##### DATA #####
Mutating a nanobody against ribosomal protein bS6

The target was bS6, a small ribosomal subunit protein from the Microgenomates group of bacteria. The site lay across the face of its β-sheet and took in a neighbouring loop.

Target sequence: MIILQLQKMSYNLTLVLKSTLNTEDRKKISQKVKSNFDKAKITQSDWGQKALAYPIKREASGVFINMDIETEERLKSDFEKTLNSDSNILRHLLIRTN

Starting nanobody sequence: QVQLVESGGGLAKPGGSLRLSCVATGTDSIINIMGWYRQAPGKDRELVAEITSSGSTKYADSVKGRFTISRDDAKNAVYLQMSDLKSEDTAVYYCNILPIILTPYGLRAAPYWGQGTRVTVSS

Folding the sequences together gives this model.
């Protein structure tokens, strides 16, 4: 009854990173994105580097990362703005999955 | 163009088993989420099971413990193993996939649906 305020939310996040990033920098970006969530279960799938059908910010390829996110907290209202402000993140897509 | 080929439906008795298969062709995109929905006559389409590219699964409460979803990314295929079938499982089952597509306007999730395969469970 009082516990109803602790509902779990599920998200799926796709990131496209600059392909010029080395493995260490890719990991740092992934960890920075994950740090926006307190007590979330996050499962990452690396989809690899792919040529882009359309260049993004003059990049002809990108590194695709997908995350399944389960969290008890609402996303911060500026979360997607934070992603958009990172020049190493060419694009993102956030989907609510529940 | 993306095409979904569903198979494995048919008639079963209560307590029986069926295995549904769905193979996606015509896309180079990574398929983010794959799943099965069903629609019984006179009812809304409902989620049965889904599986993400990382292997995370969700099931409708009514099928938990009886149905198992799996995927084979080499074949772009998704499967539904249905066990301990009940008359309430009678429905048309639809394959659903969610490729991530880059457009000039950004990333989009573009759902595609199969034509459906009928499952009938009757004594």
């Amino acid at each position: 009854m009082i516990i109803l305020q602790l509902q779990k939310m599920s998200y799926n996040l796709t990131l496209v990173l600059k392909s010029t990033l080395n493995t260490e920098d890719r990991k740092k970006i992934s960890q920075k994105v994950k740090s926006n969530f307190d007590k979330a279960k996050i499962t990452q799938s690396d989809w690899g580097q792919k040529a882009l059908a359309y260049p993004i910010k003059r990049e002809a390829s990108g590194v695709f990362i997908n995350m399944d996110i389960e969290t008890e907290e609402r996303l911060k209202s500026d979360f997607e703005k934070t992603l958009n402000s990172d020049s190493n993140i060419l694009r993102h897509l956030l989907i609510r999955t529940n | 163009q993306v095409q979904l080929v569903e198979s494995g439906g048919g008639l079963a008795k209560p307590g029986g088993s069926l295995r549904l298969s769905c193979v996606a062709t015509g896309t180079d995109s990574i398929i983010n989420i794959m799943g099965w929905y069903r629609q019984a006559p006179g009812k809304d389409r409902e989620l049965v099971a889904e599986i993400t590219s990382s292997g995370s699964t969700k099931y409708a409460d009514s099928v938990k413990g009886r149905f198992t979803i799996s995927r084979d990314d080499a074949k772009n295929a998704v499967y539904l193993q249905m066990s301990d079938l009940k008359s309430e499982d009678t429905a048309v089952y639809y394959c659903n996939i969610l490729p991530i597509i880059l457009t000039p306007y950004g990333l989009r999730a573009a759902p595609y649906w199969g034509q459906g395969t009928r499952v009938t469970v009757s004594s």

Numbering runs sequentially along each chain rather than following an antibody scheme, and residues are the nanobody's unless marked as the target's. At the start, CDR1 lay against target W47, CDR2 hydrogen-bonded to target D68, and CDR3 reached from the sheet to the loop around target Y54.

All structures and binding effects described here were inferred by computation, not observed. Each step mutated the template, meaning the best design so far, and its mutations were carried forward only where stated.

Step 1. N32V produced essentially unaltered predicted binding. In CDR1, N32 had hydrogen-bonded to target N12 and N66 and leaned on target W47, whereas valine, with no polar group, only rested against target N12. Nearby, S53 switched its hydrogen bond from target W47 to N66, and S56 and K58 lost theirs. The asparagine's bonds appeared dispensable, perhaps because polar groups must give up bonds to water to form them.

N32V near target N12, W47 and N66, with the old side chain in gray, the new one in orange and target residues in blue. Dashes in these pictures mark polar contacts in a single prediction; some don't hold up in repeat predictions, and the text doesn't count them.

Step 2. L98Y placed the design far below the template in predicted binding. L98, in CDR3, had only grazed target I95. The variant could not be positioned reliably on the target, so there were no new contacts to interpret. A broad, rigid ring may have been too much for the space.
#####
##### DATA #####
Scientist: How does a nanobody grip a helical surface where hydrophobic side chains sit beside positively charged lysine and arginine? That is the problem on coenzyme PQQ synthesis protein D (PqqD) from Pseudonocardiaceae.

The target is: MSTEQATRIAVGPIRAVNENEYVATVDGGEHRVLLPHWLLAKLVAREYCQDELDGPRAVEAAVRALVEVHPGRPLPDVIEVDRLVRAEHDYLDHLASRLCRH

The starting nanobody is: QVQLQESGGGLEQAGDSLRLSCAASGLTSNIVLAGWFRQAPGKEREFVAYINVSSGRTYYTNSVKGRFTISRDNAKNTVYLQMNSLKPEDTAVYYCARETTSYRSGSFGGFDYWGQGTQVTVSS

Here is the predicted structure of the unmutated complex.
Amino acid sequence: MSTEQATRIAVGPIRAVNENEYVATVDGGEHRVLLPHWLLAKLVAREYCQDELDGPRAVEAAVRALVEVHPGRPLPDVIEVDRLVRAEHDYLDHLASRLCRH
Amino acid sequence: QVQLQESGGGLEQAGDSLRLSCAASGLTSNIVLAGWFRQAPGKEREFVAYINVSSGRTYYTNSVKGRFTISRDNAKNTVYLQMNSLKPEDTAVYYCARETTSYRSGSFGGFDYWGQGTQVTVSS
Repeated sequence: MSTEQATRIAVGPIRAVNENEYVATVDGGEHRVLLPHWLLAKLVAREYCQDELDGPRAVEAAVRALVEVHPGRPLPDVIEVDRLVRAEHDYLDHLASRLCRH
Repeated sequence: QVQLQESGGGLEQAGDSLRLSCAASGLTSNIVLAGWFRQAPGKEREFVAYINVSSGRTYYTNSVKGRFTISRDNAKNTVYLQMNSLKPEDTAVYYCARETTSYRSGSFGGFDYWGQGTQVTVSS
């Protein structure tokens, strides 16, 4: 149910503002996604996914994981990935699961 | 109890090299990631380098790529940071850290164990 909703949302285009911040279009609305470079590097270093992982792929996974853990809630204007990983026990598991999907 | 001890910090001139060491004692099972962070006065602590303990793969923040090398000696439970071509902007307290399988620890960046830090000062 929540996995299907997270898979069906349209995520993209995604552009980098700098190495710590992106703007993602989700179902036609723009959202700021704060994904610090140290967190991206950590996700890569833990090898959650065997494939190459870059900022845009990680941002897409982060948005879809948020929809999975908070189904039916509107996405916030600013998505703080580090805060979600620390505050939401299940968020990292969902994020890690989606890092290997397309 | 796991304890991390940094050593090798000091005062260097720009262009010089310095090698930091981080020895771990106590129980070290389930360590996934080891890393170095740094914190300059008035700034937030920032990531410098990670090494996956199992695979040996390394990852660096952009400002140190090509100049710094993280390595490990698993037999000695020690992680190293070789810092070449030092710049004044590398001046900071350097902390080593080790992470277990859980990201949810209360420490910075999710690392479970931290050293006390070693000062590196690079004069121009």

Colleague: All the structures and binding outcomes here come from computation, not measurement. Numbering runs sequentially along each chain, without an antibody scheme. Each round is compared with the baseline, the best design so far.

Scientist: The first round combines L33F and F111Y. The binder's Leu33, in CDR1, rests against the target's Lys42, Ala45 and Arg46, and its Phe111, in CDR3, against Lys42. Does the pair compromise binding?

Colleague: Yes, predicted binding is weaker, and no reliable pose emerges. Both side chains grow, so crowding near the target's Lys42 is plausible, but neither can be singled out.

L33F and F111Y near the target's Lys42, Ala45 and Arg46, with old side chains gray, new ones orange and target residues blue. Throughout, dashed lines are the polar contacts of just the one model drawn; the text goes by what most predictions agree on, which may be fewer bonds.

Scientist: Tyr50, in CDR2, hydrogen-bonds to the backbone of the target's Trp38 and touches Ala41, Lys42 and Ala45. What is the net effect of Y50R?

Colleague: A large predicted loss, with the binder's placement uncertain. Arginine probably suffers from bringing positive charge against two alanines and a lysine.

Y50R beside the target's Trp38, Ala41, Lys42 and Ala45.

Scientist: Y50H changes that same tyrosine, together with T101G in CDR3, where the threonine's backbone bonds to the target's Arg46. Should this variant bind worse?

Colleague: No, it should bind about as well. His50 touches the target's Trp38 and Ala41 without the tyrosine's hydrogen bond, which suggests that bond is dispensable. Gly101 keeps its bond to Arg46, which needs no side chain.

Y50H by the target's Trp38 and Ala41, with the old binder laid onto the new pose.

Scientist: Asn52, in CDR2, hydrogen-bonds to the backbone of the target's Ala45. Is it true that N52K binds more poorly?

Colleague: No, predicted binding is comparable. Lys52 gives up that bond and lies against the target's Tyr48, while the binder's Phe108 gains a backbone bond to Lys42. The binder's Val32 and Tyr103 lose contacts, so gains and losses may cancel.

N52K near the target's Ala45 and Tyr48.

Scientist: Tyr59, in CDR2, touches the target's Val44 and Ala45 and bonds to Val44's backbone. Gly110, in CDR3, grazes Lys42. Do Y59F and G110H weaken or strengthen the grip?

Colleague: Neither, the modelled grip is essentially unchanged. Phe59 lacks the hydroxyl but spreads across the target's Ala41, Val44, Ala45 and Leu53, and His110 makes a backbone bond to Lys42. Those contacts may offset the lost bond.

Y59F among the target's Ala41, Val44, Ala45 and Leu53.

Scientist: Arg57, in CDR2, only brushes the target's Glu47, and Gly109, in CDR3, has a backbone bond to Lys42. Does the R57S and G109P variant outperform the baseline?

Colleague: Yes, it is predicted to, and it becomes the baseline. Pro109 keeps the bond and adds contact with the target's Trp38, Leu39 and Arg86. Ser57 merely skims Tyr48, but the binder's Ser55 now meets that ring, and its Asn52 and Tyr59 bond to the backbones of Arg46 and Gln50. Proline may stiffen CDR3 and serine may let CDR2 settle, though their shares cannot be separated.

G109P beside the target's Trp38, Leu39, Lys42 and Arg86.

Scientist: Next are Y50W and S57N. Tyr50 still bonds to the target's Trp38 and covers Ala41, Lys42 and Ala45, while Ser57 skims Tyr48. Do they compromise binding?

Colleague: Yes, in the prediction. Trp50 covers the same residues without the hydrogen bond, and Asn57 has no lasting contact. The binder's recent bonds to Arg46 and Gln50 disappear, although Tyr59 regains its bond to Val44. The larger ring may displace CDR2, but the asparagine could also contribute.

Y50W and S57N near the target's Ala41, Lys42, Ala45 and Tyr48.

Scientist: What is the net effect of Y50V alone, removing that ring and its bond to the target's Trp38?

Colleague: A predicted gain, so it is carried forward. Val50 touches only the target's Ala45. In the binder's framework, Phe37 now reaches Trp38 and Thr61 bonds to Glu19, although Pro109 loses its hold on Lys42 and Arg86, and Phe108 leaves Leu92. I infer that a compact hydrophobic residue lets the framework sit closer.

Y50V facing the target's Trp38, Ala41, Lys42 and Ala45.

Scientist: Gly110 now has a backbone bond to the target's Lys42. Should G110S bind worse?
#####
##### DATA #####
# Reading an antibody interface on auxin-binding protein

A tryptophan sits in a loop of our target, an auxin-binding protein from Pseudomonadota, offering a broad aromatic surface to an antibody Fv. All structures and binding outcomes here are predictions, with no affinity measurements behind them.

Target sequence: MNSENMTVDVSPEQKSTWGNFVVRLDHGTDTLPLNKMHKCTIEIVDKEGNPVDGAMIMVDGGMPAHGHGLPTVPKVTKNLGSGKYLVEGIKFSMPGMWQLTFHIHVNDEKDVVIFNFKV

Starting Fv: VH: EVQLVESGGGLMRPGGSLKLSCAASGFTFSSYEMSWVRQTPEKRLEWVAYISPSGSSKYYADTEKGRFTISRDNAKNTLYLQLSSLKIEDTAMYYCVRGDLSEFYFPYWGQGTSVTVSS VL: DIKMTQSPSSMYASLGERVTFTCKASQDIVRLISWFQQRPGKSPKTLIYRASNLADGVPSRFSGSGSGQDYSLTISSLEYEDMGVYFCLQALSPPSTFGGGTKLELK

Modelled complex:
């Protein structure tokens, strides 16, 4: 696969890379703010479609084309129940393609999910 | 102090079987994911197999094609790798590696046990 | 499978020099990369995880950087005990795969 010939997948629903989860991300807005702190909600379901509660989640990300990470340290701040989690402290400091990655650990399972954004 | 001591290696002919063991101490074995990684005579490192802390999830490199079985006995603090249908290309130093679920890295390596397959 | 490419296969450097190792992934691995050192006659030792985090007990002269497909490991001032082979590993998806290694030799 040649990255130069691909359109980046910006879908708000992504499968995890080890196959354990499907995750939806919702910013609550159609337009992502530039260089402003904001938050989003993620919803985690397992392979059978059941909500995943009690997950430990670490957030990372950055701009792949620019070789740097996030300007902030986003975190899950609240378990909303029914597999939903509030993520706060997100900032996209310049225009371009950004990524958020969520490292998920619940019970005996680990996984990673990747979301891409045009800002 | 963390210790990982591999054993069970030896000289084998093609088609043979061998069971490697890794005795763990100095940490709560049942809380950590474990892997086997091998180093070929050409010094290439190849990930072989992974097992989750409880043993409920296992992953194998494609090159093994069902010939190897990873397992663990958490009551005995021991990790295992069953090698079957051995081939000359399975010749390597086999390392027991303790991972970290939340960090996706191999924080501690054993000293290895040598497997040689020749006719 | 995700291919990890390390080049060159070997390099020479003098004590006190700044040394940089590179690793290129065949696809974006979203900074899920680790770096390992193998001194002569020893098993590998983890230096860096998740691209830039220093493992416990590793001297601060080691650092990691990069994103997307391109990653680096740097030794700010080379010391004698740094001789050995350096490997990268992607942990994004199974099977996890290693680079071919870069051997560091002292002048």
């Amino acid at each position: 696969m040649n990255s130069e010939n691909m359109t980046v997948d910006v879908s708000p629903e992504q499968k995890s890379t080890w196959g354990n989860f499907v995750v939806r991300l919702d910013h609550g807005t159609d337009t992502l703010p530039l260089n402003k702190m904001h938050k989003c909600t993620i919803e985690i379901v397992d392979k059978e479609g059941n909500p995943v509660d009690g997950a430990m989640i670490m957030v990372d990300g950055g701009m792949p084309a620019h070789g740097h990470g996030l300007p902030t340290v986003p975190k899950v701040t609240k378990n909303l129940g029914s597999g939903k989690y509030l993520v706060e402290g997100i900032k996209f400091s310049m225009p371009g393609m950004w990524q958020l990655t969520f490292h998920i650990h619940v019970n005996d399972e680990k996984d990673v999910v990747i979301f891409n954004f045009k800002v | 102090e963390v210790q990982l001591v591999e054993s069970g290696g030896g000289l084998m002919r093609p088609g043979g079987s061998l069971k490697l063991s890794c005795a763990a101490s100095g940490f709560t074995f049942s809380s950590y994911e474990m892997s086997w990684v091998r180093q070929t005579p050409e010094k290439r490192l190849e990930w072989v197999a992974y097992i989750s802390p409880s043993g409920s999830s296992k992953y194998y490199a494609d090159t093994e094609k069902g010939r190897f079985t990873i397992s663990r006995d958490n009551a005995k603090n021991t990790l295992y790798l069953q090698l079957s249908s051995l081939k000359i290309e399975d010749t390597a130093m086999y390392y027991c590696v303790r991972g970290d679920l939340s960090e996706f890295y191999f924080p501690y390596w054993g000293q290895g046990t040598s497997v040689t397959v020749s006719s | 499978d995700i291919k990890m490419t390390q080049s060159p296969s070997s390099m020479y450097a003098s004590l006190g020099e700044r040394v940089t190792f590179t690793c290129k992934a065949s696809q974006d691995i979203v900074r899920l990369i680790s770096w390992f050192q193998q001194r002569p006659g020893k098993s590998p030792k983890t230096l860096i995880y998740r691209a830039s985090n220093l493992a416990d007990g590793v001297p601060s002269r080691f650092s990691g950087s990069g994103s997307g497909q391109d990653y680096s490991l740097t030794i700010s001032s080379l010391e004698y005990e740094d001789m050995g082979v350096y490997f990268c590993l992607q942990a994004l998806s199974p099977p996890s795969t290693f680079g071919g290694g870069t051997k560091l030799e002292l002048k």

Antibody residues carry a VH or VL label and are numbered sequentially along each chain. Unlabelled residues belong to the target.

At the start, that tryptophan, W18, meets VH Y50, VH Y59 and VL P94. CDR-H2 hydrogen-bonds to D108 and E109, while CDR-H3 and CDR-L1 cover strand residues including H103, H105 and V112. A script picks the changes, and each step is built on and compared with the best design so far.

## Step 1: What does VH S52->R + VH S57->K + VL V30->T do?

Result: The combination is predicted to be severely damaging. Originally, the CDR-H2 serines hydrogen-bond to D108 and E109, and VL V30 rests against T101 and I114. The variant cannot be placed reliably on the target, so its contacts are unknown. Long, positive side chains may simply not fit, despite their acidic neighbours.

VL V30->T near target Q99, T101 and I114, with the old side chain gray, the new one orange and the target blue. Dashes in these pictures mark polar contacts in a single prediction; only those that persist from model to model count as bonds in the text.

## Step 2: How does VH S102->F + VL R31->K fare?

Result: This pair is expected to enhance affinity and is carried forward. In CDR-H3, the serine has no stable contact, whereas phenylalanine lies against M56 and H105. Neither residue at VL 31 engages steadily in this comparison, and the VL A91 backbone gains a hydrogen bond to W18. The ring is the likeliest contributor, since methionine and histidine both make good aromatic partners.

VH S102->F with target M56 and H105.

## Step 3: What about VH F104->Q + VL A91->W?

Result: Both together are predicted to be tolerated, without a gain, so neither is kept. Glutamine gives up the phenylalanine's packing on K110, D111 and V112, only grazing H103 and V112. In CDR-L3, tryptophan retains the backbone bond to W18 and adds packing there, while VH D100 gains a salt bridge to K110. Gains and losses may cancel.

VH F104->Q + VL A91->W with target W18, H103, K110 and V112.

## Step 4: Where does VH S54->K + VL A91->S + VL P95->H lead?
#####
EXERCISE PROMPT: The response should hold exactly the lines starting at the line with "Colleague: Yes, in" and ending at the line with "Y50W and S57N near", and no other line of the material above.

ANSWER AREA:
Colleague: Yes, in the prediction. Trp50 covers the same residues without the hydrogen bond, and Asn57 has no lasting contact. The binder's recent bonds to Arg46 and Gln50 disappear, although Tyr59 regains its bond to Val44. The larger ring may displace CDR2, but the asparagine could also contribute.

Y50W and S57N near the target's Ala41, Lys42, Ala45 and Tyr48.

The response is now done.